4つ目の「セキュリティ」においては、既にソフトウェア分野のセキュリティに関してKDLはサービスを展開しています。また兵庫県警察や兵庫県立大学と共同で情報セキュリティ人材育成に向けた産官学の取り組みも進めています。
加えて、IoTはハードウェア分野のセキュリティ技術が求められるのですが、世界の工場と言われる台湾のIoT機器セキュリティ診断企業Onward Security社と協業し、日本におけるIoTセキュリティ診断サービスを立ち上げることでセキュリティにおけるソフト・ハードの網羅が可能となりました。
IoTに取り組むのは大きなチャンスです。ハードメーカーから見た現在のIoT技術は、10年前から存在した枯れた技術の焼き増しとよく聞きますが、その安定した技術が培われてきたからこそ、一昔前までは未来の話だった「ハンドルが無い車」など、実現まで「もう一歩」のところまで近づいているモノも増えています。
新たなIoT市場を渡り歩くためには、さまざまな角度からノウハウを蓄積し生かす事が求められます。
多くのモノやサービスを産み出し、実際にチャレンジして失敗を重ねる。多くの経験を積みあげるには時間も必要でしょうがIoT分野は広く、全てを網羅することは簡単ではありません。これまでに培った得意分野を生かしつつ、足りない部分は補う。裏を返せば、それぞれの特色を生かしたIoTへの取り組みは可能であり、足りない部分はそれぞれ、ハード、クラウド、データ、セキュリティの各分野のスペシャリストと協業すべきです。でなければ世界から遅れをとっている日本はこのまま取り残されるかもしれません。

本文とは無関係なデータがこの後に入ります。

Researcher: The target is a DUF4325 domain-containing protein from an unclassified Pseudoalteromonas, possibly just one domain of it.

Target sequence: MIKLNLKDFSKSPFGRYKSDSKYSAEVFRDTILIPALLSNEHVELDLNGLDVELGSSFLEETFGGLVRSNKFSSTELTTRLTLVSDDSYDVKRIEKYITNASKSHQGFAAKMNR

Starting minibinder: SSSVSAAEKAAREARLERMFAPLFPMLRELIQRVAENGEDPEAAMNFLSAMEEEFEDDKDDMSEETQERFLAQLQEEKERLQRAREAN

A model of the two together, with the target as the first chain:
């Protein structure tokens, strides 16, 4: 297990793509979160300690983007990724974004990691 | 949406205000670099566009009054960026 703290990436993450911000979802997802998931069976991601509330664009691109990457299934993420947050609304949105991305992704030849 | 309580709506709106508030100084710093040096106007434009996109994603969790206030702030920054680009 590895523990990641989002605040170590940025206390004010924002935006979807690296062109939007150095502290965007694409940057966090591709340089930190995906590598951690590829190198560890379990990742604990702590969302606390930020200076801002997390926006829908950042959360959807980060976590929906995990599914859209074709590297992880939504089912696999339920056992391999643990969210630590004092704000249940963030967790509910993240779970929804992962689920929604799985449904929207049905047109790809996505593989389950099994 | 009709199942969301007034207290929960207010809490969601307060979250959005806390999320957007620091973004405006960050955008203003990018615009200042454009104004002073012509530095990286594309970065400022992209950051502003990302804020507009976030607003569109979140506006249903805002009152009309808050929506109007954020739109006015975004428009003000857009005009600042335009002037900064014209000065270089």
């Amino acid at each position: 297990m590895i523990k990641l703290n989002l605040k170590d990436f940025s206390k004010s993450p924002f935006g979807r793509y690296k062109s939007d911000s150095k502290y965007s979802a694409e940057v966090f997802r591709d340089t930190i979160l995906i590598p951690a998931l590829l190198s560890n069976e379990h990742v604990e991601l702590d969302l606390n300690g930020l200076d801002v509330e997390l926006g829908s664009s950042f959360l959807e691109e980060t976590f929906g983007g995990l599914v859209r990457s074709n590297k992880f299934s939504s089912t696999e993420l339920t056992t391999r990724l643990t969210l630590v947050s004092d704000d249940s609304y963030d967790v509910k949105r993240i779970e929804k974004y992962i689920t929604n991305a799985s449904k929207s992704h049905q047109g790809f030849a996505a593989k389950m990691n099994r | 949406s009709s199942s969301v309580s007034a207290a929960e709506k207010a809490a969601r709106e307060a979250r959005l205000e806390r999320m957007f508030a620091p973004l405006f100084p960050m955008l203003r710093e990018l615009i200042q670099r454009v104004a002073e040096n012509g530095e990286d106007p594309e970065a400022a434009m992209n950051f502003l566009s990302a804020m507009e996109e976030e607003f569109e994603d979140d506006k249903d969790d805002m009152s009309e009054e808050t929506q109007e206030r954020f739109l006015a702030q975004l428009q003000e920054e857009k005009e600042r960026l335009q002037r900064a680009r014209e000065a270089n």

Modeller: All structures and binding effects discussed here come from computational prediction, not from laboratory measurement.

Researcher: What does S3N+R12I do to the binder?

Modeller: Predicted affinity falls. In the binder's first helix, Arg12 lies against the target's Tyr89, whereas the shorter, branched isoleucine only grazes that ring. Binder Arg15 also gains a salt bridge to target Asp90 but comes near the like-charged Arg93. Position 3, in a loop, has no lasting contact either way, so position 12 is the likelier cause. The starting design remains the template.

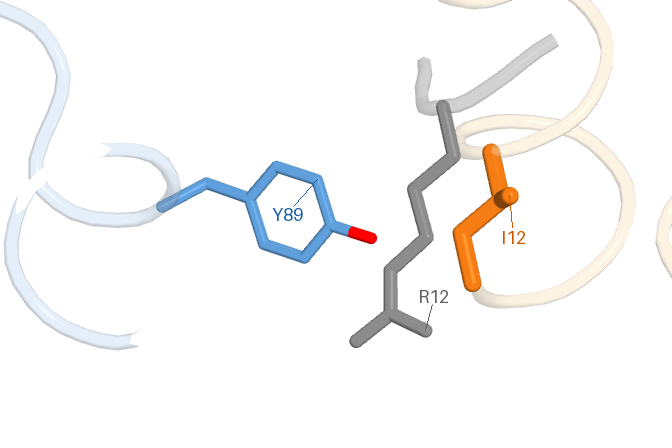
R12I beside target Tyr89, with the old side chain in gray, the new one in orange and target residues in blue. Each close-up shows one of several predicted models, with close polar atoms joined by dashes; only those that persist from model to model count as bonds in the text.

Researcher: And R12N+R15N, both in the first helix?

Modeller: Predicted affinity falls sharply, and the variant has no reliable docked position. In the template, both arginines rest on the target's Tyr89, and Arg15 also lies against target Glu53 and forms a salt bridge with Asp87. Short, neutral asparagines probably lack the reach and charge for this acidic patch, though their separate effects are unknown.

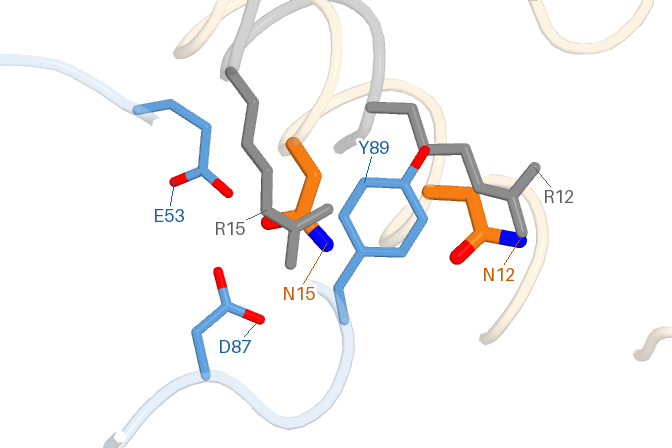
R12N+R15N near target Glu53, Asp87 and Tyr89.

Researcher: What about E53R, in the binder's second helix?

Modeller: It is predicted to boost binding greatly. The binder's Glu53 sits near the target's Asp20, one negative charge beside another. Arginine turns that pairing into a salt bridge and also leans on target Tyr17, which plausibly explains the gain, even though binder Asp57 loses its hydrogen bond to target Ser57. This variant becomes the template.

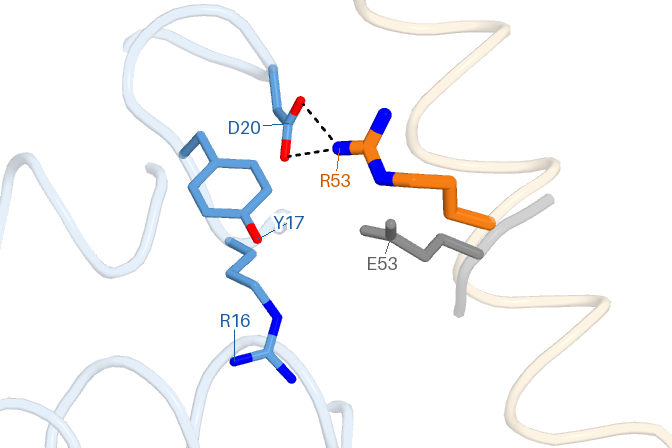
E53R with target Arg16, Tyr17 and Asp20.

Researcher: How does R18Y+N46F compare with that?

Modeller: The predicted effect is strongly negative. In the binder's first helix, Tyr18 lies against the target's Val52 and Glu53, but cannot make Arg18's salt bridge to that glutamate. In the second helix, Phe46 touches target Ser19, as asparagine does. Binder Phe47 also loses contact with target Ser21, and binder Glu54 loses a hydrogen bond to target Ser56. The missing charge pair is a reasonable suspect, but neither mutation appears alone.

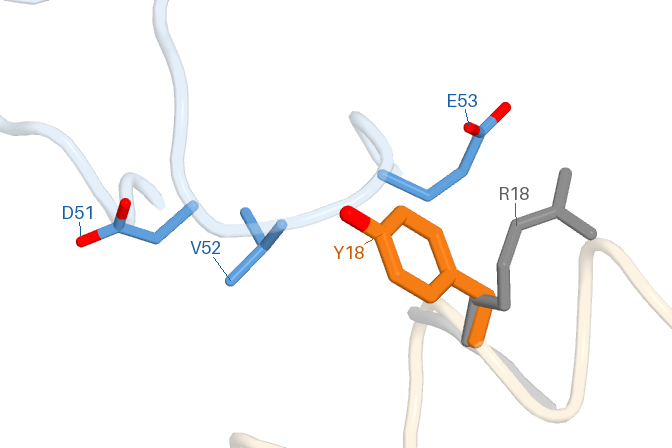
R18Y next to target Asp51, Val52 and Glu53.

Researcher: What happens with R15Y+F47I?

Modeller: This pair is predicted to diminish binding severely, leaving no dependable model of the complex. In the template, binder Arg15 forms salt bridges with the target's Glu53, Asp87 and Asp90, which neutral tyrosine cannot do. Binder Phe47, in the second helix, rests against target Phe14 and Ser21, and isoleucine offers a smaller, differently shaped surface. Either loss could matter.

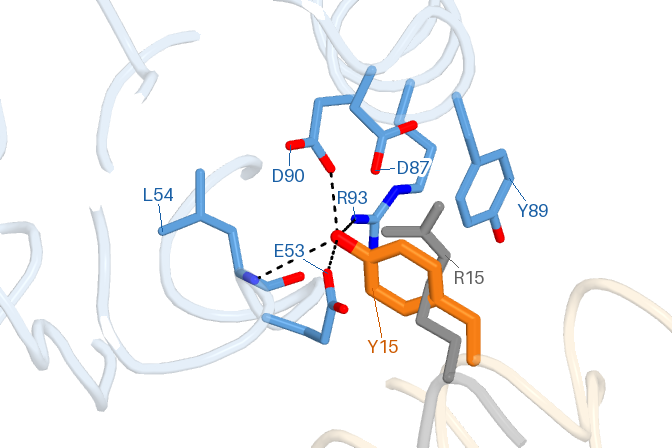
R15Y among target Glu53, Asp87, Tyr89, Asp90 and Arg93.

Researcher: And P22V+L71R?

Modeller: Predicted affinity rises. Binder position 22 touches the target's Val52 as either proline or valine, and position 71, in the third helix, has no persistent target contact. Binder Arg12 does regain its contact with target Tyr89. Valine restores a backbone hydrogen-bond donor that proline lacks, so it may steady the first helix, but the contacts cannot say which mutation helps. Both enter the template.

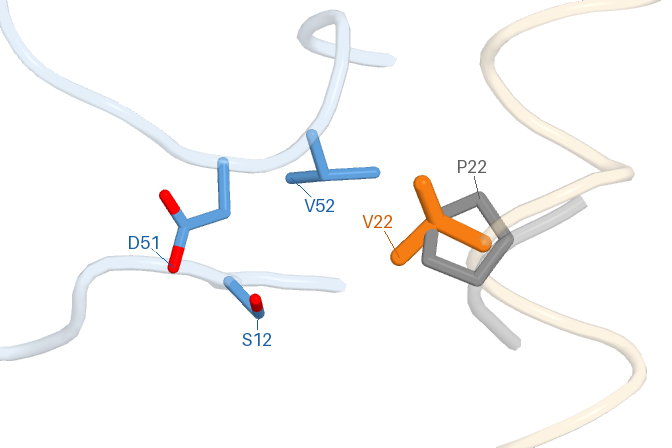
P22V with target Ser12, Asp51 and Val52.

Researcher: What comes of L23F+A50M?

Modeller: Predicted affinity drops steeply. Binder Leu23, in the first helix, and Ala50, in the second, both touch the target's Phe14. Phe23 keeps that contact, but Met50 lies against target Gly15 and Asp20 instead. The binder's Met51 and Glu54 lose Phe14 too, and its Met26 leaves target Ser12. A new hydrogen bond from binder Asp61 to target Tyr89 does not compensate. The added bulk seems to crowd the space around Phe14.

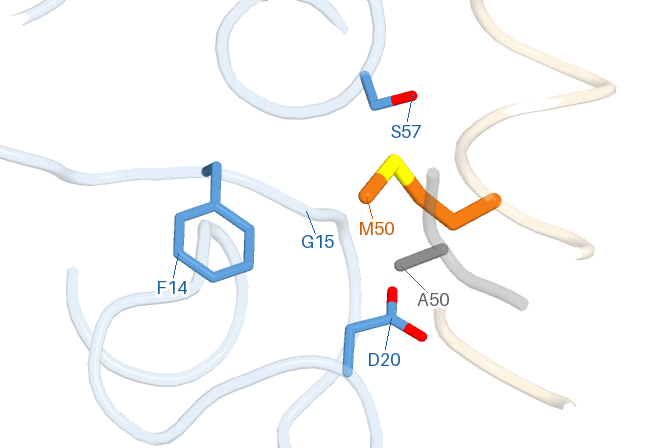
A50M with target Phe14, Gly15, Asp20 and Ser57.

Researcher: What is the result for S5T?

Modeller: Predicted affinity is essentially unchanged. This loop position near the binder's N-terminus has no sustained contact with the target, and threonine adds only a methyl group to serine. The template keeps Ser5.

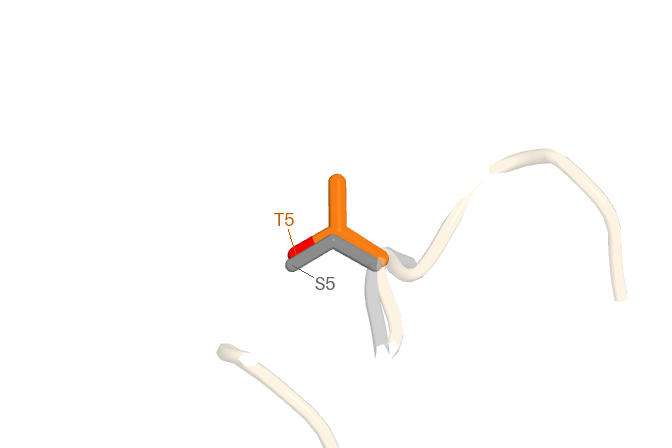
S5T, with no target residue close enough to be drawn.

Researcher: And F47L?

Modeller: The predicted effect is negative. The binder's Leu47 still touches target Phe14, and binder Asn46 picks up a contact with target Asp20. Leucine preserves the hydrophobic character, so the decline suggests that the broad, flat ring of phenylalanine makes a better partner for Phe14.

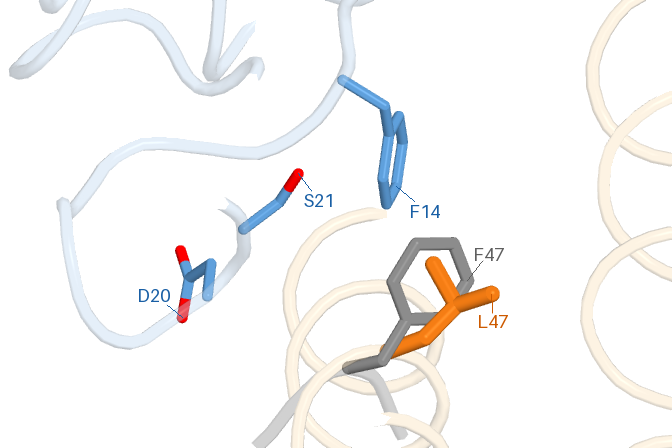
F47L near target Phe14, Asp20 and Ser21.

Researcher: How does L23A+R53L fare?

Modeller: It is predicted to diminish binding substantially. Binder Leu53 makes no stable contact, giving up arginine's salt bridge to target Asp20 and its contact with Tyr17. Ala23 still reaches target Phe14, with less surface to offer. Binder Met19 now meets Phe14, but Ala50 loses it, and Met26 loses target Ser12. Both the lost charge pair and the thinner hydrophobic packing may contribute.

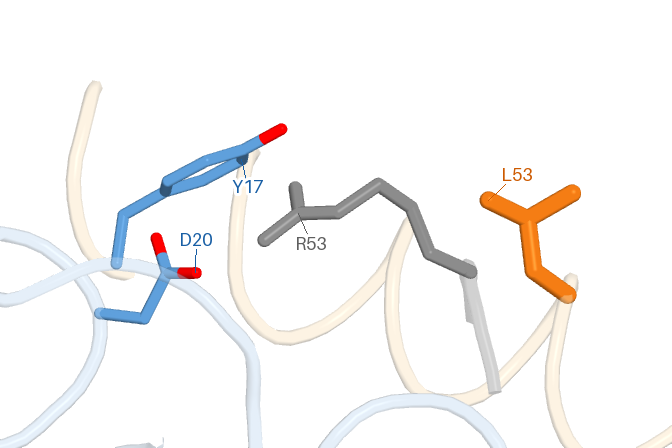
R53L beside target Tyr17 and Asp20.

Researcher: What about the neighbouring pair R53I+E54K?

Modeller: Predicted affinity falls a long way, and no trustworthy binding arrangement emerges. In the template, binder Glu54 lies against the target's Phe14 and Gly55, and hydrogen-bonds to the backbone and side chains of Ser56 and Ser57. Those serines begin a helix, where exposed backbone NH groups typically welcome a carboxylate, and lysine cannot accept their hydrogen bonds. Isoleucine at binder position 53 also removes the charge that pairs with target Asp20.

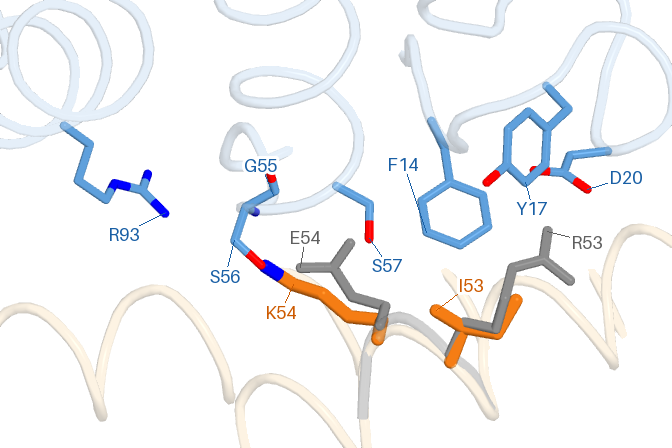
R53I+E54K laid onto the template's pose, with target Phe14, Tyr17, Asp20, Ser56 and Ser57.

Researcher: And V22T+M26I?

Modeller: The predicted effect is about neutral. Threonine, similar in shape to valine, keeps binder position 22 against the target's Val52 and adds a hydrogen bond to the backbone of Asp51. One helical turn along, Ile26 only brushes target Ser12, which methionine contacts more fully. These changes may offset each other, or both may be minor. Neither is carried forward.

我々に何が足りていないかを知るためには、IoTに取り組み身をもって体験する事が重要です。今こそ日本全体で取り組みを進め、IoTの先に見える未来のカタチを創っていきたいと考えています。
本コラムは今回が最終回です。
このコラムによりIoTに何らかの興味を持っていただくことが、市場の盛り上がりの一助となれば幸いです。
これまでのご愛読、ありがとうございました。